§ TASK PROMPT: Filter the entries down to the lines containing "QPYTEEEQIDTLAANLDIFERRRRARGSLSPLQQELYDDLMREFRRLVKSPARRRRIMRRAAARRRRAQ", and copy those lines.

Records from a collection
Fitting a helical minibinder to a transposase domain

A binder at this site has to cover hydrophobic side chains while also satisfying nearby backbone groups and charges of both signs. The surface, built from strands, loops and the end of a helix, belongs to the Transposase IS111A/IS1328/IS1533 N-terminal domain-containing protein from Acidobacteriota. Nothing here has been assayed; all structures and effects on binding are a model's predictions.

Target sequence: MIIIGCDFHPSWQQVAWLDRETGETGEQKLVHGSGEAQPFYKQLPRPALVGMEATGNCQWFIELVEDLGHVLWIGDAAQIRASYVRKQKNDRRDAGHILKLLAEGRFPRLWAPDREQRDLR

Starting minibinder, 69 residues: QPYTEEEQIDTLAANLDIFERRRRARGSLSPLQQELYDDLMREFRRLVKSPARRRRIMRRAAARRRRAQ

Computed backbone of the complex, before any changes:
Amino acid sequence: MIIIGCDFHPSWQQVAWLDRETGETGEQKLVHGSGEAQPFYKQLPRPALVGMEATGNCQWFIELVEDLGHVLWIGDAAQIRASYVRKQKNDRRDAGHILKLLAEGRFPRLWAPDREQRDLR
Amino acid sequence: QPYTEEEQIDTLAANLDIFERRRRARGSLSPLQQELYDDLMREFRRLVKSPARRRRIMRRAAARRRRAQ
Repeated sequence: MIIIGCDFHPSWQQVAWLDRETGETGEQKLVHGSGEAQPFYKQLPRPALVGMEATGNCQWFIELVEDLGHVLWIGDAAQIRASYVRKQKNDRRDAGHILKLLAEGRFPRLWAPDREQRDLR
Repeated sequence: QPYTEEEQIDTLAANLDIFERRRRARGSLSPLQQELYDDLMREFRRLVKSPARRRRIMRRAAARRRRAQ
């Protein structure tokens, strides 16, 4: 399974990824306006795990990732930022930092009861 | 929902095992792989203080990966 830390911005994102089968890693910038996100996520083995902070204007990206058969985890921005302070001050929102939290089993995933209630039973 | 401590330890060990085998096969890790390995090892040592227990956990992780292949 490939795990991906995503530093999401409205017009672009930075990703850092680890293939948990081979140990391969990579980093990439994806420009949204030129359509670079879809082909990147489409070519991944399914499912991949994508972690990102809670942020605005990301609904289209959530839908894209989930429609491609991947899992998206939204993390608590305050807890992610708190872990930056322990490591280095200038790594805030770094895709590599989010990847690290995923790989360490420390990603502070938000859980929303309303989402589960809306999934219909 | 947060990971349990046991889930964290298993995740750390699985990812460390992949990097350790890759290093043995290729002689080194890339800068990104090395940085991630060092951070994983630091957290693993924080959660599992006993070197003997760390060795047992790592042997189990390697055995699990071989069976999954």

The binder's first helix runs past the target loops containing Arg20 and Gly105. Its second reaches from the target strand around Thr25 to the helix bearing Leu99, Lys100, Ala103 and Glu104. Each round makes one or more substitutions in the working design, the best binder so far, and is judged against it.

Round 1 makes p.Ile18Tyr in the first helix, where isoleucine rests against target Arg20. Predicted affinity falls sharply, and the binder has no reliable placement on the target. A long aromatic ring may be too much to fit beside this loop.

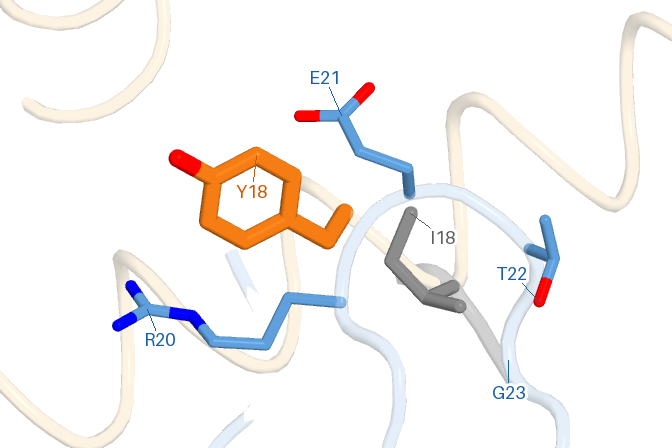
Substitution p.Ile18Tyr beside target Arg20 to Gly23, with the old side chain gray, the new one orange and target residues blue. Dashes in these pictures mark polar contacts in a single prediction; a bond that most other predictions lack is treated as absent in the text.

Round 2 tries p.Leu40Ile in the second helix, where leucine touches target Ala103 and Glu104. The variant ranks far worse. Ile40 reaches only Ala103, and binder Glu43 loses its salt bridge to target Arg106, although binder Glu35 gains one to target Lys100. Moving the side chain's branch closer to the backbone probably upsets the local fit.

§ ANSWER BELOW:
Starting minibinder, 69 residues: QPYTEEEQIDTLAANLDIFERRRRARGSLSPLQQELYDDLMREFRRLVKSPARRRRIMRRAAARRRRAQ
Amino acid sequence: QPYTEEEQIDTLAANLDIFERRRRARGSLSPLQQELYDDLMREFRRLVKSPARRRRIMRRAAARRRRAQ
Repeated sequence: QPYTEEEQIDTLAANLDIFERRRRARGSLSPLQQELYDDLMREFRRLVKSPARRRRIMRRAAARRRRAQ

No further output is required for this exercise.